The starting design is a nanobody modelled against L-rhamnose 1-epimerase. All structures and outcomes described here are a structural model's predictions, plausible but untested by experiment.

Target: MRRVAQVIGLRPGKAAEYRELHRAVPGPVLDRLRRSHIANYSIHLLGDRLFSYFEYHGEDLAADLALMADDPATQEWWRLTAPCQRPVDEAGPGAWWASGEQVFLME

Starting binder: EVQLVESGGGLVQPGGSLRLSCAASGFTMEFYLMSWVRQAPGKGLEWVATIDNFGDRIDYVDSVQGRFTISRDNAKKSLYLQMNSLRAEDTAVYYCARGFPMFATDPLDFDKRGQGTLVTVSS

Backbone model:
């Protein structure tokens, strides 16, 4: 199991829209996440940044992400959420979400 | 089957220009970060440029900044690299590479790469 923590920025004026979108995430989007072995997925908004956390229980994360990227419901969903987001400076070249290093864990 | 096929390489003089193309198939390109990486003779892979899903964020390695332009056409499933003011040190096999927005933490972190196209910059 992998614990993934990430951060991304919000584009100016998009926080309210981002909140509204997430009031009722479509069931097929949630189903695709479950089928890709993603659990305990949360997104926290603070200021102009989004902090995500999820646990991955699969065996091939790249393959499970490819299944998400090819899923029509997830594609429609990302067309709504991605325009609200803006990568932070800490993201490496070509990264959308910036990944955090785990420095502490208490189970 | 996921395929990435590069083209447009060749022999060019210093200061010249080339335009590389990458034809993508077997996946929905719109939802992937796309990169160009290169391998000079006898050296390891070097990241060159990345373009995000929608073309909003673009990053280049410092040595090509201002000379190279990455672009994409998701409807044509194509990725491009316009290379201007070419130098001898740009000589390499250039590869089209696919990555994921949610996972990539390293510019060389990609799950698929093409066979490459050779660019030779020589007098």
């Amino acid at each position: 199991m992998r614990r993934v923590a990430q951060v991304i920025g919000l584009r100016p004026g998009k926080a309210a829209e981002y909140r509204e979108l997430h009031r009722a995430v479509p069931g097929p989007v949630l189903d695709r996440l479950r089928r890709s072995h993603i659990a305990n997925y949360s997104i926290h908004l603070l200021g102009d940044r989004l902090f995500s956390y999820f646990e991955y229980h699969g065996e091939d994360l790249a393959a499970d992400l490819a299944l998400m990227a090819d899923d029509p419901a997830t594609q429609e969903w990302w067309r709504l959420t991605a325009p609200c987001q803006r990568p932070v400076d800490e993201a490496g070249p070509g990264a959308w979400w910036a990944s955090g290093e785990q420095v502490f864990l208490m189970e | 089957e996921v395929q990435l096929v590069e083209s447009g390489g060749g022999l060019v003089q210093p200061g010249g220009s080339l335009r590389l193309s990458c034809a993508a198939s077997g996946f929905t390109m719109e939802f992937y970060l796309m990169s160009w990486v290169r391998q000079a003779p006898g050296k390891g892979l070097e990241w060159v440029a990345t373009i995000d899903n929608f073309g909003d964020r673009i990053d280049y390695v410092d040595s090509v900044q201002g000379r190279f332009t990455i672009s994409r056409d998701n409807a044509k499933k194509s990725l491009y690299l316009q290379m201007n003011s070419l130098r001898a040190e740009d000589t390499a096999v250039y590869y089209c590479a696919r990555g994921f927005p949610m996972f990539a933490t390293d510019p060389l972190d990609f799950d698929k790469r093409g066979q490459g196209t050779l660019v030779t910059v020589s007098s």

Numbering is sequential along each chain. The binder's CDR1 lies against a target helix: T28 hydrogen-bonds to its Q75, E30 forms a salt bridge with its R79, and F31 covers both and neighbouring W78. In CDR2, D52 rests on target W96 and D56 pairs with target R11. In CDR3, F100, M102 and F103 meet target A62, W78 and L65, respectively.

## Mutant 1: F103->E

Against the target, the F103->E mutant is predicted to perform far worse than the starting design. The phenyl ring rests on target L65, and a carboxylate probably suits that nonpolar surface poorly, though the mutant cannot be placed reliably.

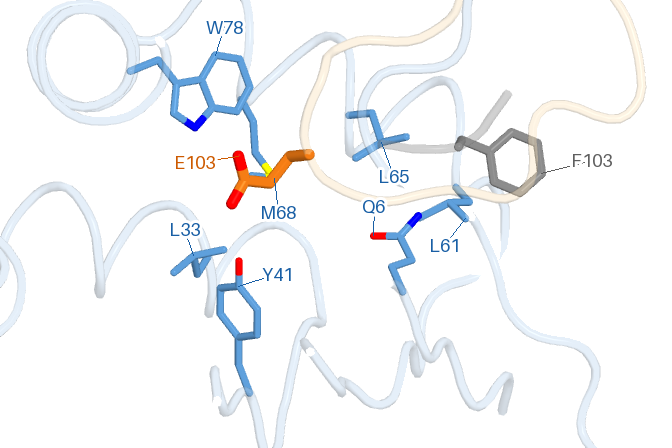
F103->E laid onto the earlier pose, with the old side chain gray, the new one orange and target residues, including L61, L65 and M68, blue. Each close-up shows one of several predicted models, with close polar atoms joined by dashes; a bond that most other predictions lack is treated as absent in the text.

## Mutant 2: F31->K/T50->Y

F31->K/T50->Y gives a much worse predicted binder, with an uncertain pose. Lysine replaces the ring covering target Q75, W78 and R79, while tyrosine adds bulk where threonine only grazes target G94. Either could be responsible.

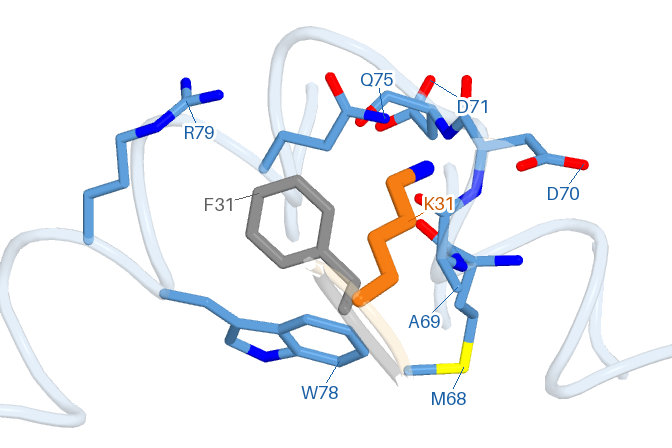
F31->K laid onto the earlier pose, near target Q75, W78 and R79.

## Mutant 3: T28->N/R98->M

# EXERCISE GOAL
Without copying any picture, write out the entries exactly.

# SOLUTION
The starting design is a nanobody modelled against L-rhamnose 1-epimerase. All structures and outcomes described here are a structural model's predictions, plausible but untested by experiment.

Target: MRRVAQVIGLRPGKAAEYRELHRAVPGPVLDRLRRSHIANYSIHLLGDRLFSYFEYHGEDLAADLALMADDPATQEWWRLTAPCQRPVDEAGPGAWWASGEQVFLME

Starting binder: EVQLVESGGGLVQPGGSLRLSCAASGFTMEFYLMSWVRQAPGKGLEWVATIDNFGDRIDYVDSVQGRFTISRDNAKKSLYLQMNSLRAEDTAVYYCARGFPMFATDPLDFDKRGQGTLVTVSS

Backbone model:
């Protein structure tokens, strides 16, 4: 199991829209996440940044992400959420979400 | 089957220009970060440029900044690299590479790469 923590920025004026979108995430989007072995997925908004956390229980994360990227419901969903987001400076070249290093864990 | 096929390489003089193309198939390109990486003779892979899903964020390695332009056409499933003011040190096999927005933490972190196209910059 992998614990993934990430951060991304919000584009100016998009926080309210981002909140509204997430009031009722479509069931097929949630189903695709479950089928890709993603659990305990949360997104926290603070200021102009989004902090995500999820646990991955699969065996091939790249393959499970490819299944998400090819899923029509997830594609429609990302067309709504991605325009609200803006990568932070800490993201490496070509990264959308910036990944955090785990420095502490208490189970 | 996921395929990435590069083209447009060749022999060019210093200061010249080339335009590389990458034809993508077997996946929905719109939802992937796309990169160009290169391998000079006898050296390891070097990241060159990345373009995000929608073309909003673009990053280049410092040595090509201002000379190279990455672009994409998701409807044509194509990725491009316009290379201007070419130098001898740009000589390499250039590869089209696919990555994921949610996972990539390293510019060389990609799950698929093409066979490459050779660019030779020589007098």
């Amino acid at each position: 199991m992998r614990r993934v923590a990430q951060v991304i920025g919000l584009r100016p004026g998009k926080a309210a829209e981002y909140r509204e979108l997430h009031r009722a995430v479509p069931g097929p989007v949630l189903d695709r996440l479950r089928r890709s072995h993603i659990a305990n997925y949360s997104i926290h908004l603070l200021g102009d940044r989004l902090f995500s956390y999820f646990e991955y229980h699969g065996e091939d994360l790249a393959a499970d992400l490819a299944l998400m990227a090819d899923d029509p419901a997830t594609q429609e969903w990302w067309r709504l959420t991605a325009p609200c987001q803006r990568p932070v400076d800490e993201a490496g070249p070509g990264a959308w979400w910036a990944s955090g290093e785990q420095v502490f864990l208490m189970e | 089957e996921v395929q990435l096929v590069e083209s447009g390489g060749g022999l060019v003089q210093p200061g010249g220009s080339l335009r590389l193309s990458c034809a993508a198939s077997g996946f929905t390109m719109e939802f992937y970060l796309m990169s160009w990486v290169r391998q000079a003779p006898g050296k390891g892979l070097e990241w060159v440029a990345t373009i995000d899903n929608f073309g909003d964020r673009i990053d280049y390695v410092d040595s090509v900044q201002g000379r190279f332009t990455i672009s994409r056409d998701n409807a044509k499933k194509s990725l491009y690299l316009q290379m201007n003011s070419l130098r001898a040190e740009d000589t390499a096999v250039y590869y089209c590479a696919r990555g994921f927005p949610m996972f990539a933490t390293d510019p060389l972190d990609f799950d698929k790469r093409g066979q490459g196209t050779l660019v030779t910059v020589s007098s």

Numbering is sequential along each chain. The binder's CDR1 lies against a target helix: T28 hydrogen-bonds to its Q75, E30 forms a salt bridge with its R79, and F31 covers both and neighbouring W78. In CDR2, D52 rests on target W96 and D56 pairs with target R11. In CDR3, F100, M102 and F103 meet target A62, W78 and L65, respectively.

## Mutant 1: F103->E

Against the target, the F103->E mutant is predicted to perform far worse than the starting design. The phenyl ring rests on target L65, and a carboxylate probably suits that nonpolar surface poorly, though the mutant cannot be placed reliably.

F103->E laid onto the earlier pose, with the old side chain gray, the new one orange and target residues, including L61, L65 and M68, blue. Each close-up shows one of several predicted models, with close polar atoms joined by dashes; a bond that most other predictions lack is treated as absent in the text.

## Mutant 2: F31->K/T50->Y

F31->K/T50->Y gives a much worse predicted binder, with an uncertain pose. Lysine replaces the ring covering target Q75, W78 and R79, while tyrosine adds bulk where threonine only grazes target G94. Either could be responsible.

F31->K laid onto the earlier pose, near target Q75, W78 and R79.

## Mutant 3: T28->N/R98->M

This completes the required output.